你……可認得此物?”石軒從懷中掏出聖火令,托在手中質問朱元璋。
“聖火令!你個老東西果然留了一手啊!哈哈,看來讓你這隻老鼠出來曬曬太陽是對的。朕尋找三百年都沒有結果的聖火令,就這樣輕易的出現了。
看來朕統一天下,威震四海的日子不遠了。”朱元璋雙眼變的很貪婪,但他心中知道,想要從石軒的嘴中掏出聖火令,是一件很難的事情。

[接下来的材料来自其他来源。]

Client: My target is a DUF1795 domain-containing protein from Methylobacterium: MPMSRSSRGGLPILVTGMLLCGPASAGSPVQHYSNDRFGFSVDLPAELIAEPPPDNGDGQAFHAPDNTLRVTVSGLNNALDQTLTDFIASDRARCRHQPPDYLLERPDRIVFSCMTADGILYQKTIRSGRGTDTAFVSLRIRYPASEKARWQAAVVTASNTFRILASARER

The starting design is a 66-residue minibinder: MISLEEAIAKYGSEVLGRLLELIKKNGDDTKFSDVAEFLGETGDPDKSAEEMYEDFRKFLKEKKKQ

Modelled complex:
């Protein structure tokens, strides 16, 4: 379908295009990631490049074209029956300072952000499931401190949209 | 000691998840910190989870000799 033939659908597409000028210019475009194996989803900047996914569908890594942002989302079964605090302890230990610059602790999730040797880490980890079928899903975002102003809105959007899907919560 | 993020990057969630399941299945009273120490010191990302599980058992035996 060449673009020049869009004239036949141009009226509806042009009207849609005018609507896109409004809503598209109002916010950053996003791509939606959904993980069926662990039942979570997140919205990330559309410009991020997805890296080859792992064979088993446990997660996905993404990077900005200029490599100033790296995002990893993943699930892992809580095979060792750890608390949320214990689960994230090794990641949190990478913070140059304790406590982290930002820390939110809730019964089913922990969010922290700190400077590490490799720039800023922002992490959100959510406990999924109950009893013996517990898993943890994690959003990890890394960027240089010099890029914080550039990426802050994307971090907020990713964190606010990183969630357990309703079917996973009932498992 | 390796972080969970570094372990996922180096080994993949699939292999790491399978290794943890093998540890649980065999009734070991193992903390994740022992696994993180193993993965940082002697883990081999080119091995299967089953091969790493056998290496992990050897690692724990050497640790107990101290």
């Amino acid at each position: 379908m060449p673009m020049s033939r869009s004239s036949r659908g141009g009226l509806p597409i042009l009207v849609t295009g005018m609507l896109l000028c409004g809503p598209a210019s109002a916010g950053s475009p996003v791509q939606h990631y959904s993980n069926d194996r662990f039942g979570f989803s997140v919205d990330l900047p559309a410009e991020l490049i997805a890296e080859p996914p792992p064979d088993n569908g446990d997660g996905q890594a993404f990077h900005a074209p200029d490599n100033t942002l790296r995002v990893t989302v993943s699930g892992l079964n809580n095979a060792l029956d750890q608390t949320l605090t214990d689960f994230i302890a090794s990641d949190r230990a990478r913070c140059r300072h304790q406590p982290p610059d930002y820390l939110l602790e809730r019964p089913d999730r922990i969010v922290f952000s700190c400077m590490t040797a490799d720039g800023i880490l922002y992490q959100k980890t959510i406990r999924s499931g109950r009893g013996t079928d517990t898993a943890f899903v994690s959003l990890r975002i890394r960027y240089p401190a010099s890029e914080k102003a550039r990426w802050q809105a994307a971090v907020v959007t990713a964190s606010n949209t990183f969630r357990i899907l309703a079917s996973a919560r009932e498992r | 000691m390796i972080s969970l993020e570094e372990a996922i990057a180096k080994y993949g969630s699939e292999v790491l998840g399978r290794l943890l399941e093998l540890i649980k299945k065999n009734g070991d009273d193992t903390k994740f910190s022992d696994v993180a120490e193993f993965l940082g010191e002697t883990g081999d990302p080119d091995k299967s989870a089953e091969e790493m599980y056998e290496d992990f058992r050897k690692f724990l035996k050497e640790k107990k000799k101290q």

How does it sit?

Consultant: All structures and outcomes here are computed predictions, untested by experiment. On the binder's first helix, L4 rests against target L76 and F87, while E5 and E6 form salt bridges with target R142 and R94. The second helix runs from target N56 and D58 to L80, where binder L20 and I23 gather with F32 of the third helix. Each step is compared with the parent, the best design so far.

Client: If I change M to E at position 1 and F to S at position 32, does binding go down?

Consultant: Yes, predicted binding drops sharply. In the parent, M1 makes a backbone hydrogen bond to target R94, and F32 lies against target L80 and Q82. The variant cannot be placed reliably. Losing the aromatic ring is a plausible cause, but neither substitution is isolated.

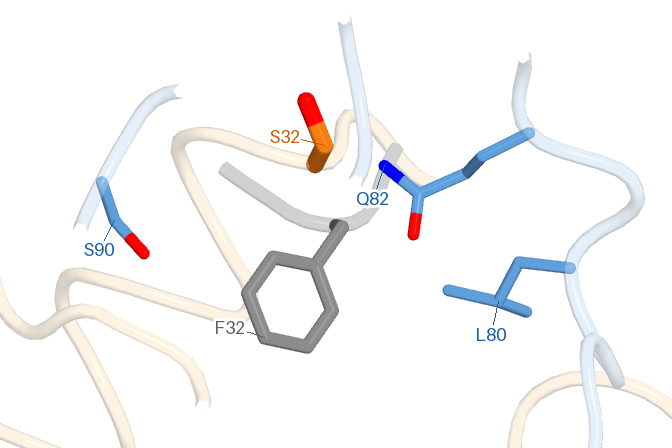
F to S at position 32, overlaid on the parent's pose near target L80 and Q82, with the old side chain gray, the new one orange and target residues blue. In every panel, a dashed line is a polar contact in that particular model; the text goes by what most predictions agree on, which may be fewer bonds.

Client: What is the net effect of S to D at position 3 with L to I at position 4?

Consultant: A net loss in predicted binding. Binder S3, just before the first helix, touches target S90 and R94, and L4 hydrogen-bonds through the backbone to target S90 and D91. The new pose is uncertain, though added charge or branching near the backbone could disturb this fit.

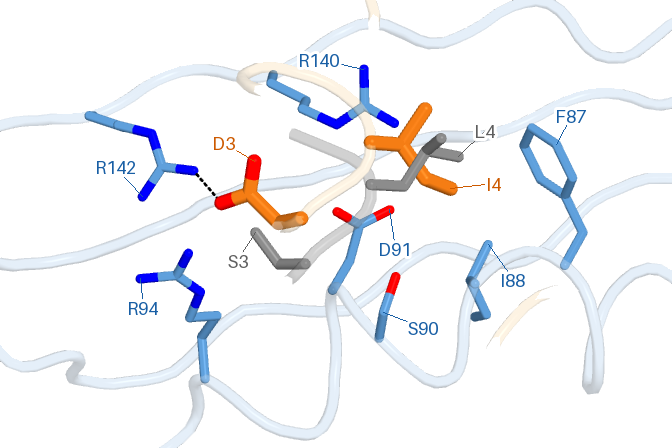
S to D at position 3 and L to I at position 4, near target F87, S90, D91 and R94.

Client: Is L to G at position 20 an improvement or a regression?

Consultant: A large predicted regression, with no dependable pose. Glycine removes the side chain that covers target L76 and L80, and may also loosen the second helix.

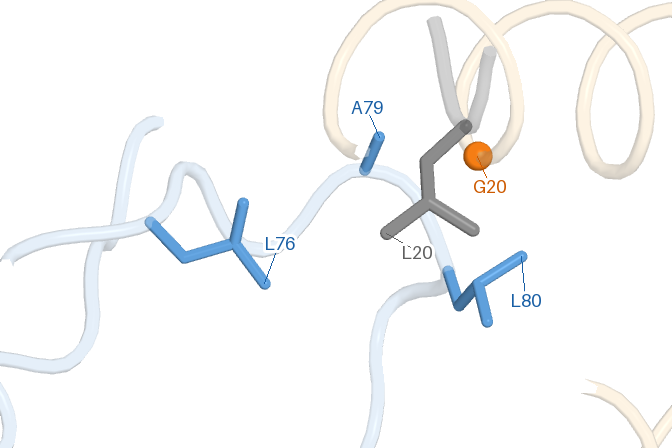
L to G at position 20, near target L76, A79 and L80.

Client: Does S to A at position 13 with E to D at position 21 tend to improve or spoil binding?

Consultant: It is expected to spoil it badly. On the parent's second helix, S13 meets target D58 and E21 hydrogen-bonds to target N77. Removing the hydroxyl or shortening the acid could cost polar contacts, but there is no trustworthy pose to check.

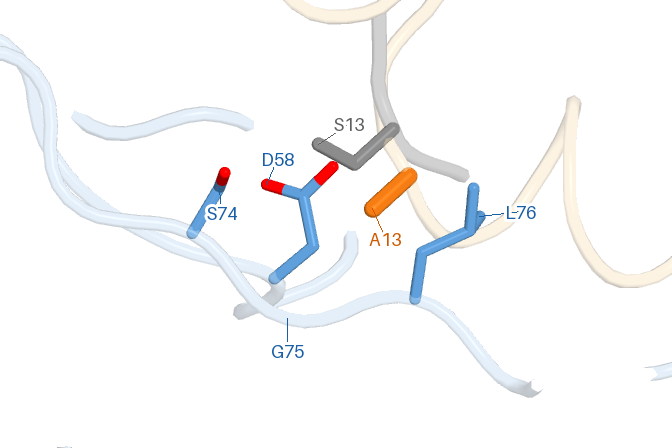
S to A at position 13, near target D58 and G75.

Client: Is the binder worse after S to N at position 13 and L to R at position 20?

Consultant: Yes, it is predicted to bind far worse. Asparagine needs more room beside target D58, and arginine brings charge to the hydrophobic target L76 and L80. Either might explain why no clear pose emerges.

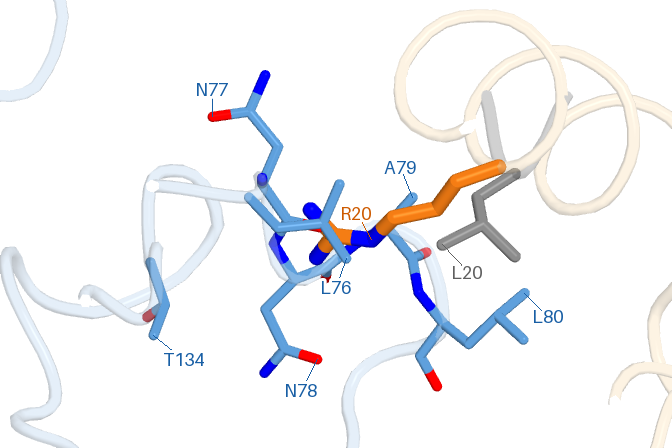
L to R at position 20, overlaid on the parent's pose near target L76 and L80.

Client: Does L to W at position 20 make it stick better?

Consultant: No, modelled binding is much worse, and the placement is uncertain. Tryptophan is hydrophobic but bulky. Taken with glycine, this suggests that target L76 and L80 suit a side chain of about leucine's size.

“想要嗎?有膽量過來拿,讓為師掂量掂量,我的功夫……你學了幾成?”石軒單手拖著聖火令在眼前晃悠。
“劉伯溫,準備!”朱元璋知道石軒是極其可怕的,但他還是決定試一試,為了聖火令,為了摸清石軒目前的實力。轉頭看了一眼劉伯溫,而後站起來大笑道:“朕也想看看,你憑借聖火令,恢復了幾成功力?”
這對師徒,在三百年後,第一次對戰。
“大挪移之術!”
“大挪移之術!”
朱元璋,石軒兩人的身影忽然消失不見,眾人只聽到四周空氣中傳來隱隱的碰撞聲。隨著這種看不見的碰撞聲越來越大,越來越密集,四周廣場上的空間泛起了一層層波紋,並且伴隨著一道道黑色的空間裂縫乍現。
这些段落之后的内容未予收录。